ただ死なずにいるだけのために生きて、守りたいものを守りきれなかった無力感を持て余していたが故に、名前すら捨てていた男が、もう一度、人間として名前を持ち生きようと思うようになった、その理由です。

私なりの答えはありますが、これは、やっぱり観る人の数だけ、その答えがあるのだと思います。

どうぞ、一度ご覧になって、あなたの答えを見つけてみてください。

 

しまった。

映画本編をitunesで観ながら書いてたら、すさまじき文字数になっておりますがな。

でもまだ語りきれないんだよなあ。

なにせこの映画、構造はシンプルなくせに、どこをどう切っても、誰に重点を置いて注目しても、ちゃんと一人ひとりに「そう行動するだけの理由」があって、色々な観かたができるすごい映画だからなあ。

ホントにジョージ・ミラーって88なんですか。

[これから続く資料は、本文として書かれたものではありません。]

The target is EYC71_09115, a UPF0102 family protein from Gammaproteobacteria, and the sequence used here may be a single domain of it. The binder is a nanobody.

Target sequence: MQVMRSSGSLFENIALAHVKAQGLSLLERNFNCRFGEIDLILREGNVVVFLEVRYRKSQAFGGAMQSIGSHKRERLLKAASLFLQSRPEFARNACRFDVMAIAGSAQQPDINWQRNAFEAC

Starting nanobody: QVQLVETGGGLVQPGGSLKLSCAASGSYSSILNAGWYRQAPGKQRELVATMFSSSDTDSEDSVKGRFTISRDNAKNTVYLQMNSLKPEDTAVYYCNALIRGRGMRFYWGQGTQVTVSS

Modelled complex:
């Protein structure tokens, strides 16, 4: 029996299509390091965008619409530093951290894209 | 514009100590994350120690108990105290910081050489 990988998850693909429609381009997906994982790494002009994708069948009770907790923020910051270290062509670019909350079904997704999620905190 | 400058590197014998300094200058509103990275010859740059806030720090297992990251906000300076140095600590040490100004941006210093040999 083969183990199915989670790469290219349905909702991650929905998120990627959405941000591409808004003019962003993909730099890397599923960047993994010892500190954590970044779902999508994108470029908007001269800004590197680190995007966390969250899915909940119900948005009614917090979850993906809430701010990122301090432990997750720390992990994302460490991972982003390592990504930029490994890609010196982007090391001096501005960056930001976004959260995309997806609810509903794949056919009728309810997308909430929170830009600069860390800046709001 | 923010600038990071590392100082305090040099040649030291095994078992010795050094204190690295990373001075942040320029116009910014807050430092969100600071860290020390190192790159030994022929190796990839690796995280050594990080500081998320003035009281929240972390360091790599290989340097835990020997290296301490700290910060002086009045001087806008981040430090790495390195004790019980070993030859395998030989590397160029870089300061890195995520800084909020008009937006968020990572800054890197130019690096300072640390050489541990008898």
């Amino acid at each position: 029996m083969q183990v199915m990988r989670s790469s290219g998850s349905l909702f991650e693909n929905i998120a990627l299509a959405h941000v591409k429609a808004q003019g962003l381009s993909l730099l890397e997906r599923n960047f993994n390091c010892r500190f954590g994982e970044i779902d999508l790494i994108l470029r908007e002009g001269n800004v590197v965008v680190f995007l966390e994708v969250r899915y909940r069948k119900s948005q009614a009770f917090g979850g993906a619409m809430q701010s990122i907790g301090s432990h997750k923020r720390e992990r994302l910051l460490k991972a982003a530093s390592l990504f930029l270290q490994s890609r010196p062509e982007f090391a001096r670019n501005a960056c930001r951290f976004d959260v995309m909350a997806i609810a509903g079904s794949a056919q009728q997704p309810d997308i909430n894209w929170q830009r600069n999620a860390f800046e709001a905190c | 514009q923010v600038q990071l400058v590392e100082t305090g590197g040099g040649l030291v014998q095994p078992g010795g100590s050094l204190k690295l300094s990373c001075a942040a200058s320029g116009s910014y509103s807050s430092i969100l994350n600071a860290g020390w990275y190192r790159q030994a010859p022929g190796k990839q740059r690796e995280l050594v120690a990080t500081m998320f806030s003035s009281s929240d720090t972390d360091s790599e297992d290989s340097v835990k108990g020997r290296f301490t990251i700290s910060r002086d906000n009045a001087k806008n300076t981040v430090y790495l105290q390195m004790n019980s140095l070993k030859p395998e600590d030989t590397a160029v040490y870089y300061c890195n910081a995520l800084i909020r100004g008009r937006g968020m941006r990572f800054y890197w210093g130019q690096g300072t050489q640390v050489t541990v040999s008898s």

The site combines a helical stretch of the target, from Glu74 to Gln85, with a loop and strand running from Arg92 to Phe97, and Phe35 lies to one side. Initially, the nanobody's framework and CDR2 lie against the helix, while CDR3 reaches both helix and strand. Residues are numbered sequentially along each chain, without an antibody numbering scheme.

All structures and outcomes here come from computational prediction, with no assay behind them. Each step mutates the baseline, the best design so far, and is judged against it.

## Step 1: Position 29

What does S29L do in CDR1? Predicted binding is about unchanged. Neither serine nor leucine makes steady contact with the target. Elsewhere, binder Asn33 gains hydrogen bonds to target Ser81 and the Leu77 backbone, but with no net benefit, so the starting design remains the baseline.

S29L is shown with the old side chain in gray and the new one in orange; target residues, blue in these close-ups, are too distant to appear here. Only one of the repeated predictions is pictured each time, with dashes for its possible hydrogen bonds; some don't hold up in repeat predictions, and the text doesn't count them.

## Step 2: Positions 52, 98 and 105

30代と言われてもうっかり信じちゃいそうなポテンシャルですよ。コワイ!

とにかく、押井映画と同じで、何度見ても発見があるし、色々なことを考える材料にもなる作品です。

ウォーボーイズがスケキヨみたいでちょっとなんておっしゃらず、とにかく観てください。お願い。

ケイパブルちゃんとニュークスくんがかわいらしい純愛カップルですから。